→ Exercise brief
Reproduce exactly the lines below, from the first through the one containing "structure tokens, strides", and nothing more.

[Collection entries]

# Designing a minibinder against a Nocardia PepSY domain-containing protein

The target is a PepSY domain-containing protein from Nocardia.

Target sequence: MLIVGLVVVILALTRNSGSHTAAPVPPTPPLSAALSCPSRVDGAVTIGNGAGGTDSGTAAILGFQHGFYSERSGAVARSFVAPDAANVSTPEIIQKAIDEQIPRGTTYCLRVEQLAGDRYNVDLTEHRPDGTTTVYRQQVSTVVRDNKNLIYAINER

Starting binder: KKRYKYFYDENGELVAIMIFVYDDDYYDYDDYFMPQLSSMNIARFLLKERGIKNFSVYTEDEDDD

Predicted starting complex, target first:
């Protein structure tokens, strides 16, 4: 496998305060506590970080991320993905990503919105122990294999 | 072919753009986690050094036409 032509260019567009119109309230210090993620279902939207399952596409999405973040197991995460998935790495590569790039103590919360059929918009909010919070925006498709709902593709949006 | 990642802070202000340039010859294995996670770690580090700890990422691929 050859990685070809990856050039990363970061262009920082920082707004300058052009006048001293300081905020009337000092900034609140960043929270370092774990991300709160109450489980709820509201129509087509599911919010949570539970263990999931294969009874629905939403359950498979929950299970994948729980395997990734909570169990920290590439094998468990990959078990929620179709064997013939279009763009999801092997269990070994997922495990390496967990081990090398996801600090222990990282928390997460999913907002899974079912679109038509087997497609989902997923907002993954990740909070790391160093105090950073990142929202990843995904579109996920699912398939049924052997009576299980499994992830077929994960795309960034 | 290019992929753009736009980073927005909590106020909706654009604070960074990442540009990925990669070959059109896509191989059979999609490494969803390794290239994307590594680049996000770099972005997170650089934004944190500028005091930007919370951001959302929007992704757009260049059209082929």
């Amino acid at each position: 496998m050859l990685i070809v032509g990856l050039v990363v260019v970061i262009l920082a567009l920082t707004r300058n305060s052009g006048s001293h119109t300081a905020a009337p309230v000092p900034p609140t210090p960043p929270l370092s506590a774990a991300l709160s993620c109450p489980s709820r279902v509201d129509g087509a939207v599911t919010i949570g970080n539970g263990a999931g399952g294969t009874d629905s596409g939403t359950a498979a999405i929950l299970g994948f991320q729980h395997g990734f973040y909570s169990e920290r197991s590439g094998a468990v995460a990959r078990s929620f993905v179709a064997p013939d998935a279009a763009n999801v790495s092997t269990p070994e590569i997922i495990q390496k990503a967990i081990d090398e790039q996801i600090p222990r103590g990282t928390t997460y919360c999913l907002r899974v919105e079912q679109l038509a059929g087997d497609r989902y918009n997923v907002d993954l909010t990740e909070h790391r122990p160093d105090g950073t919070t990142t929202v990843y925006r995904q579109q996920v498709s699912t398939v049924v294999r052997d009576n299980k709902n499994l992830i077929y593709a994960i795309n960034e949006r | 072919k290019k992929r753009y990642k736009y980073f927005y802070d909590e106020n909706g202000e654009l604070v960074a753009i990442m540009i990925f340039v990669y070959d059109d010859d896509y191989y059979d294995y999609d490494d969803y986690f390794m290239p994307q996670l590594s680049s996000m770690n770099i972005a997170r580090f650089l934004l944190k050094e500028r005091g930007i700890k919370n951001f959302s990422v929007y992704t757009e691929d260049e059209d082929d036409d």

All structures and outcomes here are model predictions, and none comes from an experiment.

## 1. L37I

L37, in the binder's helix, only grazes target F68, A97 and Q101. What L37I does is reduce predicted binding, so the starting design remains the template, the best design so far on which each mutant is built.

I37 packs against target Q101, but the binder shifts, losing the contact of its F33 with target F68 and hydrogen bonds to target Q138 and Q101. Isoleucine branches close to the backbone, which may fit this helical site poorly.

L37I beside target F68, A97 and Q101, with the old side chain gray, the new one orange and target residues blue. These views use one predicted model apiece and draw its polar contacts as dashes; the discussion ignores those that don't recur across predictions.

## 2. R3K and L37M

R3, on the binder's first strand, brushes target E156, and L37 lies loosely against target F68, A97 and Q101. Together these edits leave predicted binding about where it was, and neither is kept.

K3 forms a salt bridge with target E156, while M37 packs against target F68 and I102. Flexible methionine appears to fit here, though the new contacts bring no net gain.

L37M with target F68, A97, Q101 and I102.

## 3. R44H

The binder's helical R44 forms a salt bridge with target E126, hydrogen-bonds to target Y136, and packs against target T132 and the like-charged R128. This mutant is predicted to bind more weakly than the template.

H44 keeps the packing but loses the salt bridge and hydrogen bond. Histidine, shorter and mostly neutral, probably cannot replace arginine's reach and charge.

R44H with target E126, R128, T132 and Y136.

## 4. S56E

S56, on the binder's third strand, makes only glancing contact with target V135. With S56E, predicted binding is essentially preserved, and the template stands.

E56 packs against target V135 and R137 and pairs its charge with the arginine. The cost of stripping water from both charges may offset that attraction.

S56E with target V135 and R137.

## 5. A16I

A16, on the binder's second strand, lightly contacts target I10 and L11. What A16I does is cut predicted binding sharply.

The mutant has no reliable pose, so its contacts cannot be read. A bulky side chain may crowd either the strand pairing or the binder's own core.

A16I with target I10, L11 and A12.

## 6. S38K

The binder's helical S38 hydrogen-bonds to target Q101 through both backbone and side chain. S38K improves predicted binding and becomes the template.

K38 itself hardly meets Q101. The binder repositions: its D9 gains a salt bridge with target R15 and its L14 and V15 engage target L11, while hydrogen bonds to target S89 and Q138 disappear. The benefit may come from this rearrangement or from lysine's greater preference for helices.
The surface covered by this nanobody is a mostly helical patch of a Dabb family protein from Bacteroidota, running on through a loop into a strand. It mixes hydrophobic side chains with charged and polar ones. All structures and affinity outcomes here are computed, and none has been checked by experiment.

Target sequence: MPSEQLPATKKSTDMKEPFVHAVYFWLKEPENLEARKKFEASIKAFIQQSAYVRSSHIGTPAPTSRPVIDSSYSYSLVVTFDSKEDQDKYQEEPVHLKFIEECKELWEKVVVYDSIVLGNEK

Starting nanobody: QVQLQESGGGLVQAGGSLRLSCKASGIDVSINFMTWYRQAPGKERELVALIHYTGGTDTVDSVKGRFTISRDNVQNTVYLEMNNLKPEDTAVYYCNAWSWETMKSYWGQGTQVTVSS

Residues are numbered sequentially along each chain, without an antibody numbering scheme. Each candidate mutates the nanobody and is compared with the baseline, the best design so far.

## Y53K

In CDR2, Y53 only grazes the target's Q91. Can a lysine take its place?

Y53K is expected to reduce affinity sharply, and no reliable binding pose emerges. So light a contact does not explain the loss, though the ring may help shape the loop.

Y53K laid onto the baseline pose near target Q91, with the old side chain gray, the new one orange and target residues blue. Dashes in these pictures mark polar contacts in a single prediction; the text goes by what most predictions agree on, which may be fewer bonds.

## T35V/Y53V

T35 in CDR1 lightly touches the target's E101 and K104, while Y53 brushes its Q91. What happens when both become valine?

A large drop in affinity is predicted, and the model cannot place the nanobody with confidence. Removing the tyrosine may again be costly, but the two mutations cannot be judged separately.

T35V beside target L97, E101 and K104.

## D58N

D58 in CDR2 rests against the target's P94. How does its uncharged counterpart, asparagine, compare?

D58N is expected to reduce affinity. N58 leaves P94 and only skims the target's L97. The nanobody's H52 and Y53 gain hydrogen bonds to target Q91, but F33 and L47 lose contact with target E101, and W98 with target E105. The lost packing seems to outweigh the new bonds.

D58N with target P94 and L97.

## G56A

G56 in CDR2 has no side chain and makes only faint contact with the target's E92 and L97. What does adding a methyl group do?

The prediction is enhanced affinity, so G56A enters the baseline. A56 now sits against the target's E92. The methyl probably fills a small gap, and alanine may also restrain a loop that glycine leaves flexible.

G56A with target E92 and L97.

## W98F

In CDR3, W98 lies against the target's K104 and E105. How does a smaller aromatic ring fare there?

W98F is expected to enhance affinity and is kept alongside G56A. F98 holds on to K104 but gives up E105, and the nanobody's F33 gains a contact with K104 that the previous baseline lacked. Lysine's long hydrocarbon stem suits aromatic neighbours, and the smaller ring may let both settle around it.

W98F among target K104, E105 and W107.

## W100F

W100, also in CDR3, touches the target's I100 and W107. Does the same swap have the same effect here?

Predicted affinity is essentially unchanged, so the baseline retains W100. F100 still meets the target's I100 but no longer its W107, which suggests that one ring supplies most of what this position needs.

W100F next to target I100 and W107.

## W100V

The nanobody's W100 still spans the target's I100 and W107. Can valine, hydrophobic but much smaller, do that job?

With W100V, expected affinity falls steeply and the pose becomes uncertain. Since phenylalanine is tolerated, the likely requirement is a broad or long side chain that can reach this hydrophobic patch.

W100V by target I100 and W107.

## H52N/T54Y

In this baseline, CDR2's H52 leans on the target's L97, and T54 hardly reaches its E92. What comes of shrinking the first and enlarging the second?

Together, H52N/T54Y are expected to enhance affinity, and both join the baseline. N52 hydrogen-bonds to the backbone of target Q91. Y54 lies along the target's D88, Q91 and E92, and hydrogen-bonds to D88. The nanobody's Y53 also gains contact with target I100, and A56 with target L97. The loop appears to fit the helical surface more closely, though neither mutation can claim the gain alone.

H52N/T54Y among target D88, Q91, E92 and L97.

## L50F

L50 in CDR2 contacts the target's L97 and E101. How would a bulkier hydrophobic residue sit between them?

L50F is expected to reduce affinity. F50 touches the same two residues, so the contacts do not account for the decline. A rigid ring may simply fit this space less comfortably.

→ Solution below
# Designing a minibinder against a Nocardia PepSY domain-containing protein

The target is a PepSY domain-containing protein from Nocardia.

Target sequence: MLIVGLVVVILALTRNSGSHTAAPVPPTPPLSAALSCPSRVDGAVTIGNGAGGTDSGTAAILGFQHGFYSERSGAVARSFVAPDAANVSTPEIIQKAIDEQIPRGTTYCLRVEQLAGDRYNVDLTEHRPDGTTTVYRQQVSTVVRDNKNLIYAINER

Starting binder: KKRYKYFYDENGELVAIMIFVYDDDYYDYDDYFMPQLSSMNIARFLLKERGIKNFSVYTEDEDDD

Predicted starting complex, target first:
């Protein structure tokens, strides 16, 4: 496998305060506590970080991320993905990503919105122990294999 | 072919753009986690050094036409 032509260019567009119109309230210090993620279902939207399952596409999405973040197991995460998935790495590569790039103590919360059929918009909010919070925006498709709902593709949006 | 990642802070202000340039010859294995996670770690580090700890990422691929 050859990685070809990856050039990363970061262009920082920082707004300058052009006048001293300081905020009337000092900034609140960043929270370092774990991300709160109450489980709820509201129509087509599911919010949570539970263990999931294969009874629905939403359950498979929950299970994948729980395997990734909570169990920290590439094998468990990959078990929620179709064997013939279009763009999801092997269990070994997922495990390496967990081990090398996801600090222990990282928390997460999913907002899974079912679109038509087997497609989902997923907002993954990740909070790391160093105090950073990142929202990843995904579109996920699912398939049924052997009576299980499994992830077929994960795309960034 | 290019992929753009736009980073927005909590106020909706654009604070960074990442540009990925990669070959059109896509191989059979999609490494969803390794290239994307590594680049996000770099972005997170650089934004944190500028005091930007919370951001959302929007992704757009260049059209082929």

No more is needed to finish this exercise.